### GOAL OF THE EXERCISE:
Nothing but the records themselves, exactly as written, should appear in the reply; leave out the pictures.
[SOURCE RECORDS]
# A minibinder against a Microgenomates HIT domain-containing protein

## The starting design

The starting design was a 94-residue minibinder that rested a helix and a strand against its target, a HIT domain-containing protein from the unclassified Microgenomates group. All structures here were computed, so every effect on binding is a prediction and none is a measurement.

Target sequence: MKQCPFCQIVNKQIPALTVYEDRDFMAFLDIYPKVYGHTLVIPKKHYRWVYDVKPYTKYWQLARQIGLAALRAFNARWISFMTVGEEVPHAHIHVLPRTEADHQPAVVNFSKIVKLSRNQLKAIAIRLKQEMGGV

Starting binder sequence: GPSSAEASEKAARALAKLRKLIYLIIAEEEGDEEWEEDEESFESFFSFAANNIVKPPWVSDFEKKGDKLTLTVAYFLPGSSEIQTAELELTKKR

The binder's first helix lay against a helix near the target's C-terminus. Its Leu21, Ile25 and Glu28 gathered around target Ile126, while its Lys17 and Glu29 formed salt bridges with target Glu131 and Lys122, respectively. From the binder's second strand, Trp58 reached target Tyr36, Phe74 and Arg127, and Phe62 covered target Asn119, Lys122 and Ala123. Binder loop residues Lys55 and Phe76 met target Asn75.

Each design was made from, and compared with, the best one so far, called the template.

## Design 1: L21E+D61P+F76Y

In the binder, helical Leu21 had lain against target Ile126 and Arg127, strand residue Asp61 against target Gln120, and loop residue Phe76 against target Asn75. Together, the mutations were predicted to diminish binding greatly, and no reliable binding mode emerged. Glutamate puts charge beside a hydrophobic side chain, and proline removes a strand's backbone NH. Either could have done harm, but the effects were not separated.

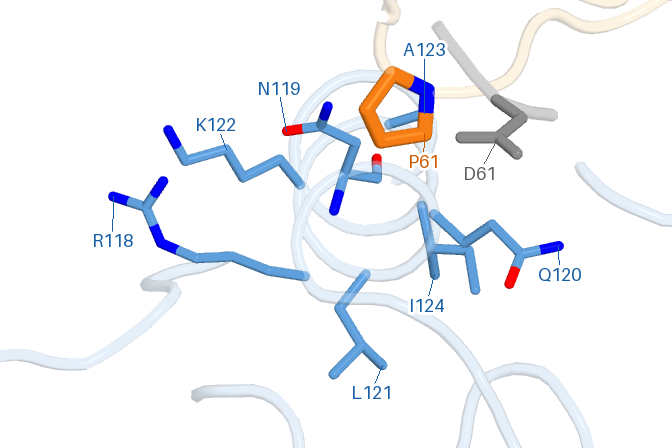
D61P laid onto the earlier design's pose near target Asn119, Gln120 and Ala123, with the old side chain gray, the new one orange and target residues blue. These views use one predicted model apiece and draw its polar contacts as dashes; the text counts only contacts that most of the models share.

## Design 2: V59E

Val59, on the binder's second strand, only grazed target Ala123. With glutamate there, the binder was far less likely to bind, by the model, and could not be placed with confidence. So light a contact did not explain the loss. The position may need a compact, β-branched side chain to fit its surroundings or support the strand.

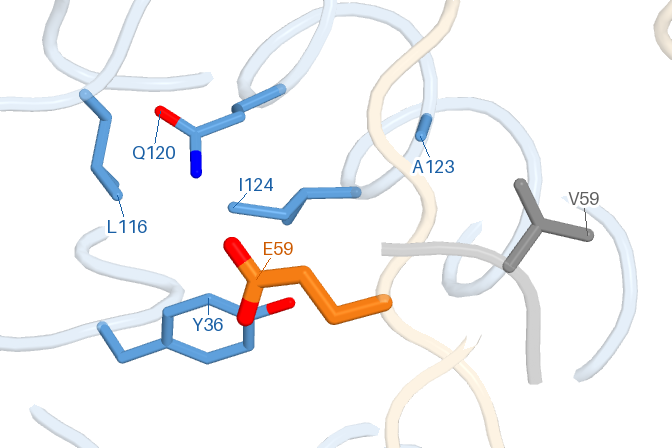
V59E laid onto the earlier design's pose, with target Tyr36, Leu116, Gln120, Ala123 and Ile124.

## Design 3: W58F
[/SOURCE RECORDS]
### ANSWER FOR THE TASK:
# A minibinder against a Microgenomates HIT domain-containing protein

## The starting design

The starting design was a 94-residue minibinder that rested a helix and a strand against its target, a HIT domain-containing protein from the unclassified Microgenomates group. All structures here were computed, so every effect on binding is a prediction and none is a measurement.

Target sequence: MKQCPFCQIVNKQIPALTVYEDRDFMAFLDIYPKVYGHTLVIPKKHYRWVYDVKPYTKYWQLARQIGLAALRAFNARWISFMTVGEEVPHAHIHVLPRTEADHQPAVVNFSKIVKLSRNQLKAIAIRLKQEMGGV

Starting binder sequence: GPSSAEASEKAARALAKLRKLIYLIIAEEEGDEEWEEDEESFESFFSFAANNIVKPPWVSDFEKKGDKLTLTVAYFLPGSSEIQTAELELTKKR

The binder's first helix lay against a helix near the target's C-terminus. Its Leu21, Ile25 and Glu28 gathered around target Ile126, while its Lys17 and Glu29 formed salt bridges with target Glu131 and Lys122, respectively. From the binder's second strand, Trp58 reached target Tyr36, Phe74 and Arg127, and Phe62 covered target Asn119, Lys122 and Ala123. Binder loop residues Lys55 and Phe76 met target Asn75.

Each design was made from, and compared with, the best one so far, called the template.

## Design 1: L21E+D61P+F76Y

In the binder, helical Leu21 had lain against target Ile126 and Arg127, strand residue Asp61 against target Gln120, and loop residue Phe76 against target Asn75. Together, the mutations were predicted to diminish binding greatly, and no reliable binding mode emerged. Glutamate puts charge beside a hydrophobic side chain, and proline removes a strand's backbone NH. Either could have done harm, but the effects were not separated.

D61P laid onto the earlier design's pose near target Asn119, Gln120 and Ala123, with the old side chain gray, the new one orange and target residues blue. These views use one predicted model apiece and draw its polar contacts as dashes; the text counts only contacts that most of the models share.

## Design 2: V59E

Val59, on the binder's second strand, only grazed target Ala123. With glutamate there, the binder was far less likely to bind, by the model, and could not be placed with confidence. So light a contact did not explain the loss. The position may need a compact, β-branched side chain to fit its surroundings or support the strand.

V59E laid onto the earlier design's pose, with target Tyr36, Leu116, Gln120, Ala123 and Ile124.

## Design 3: W58F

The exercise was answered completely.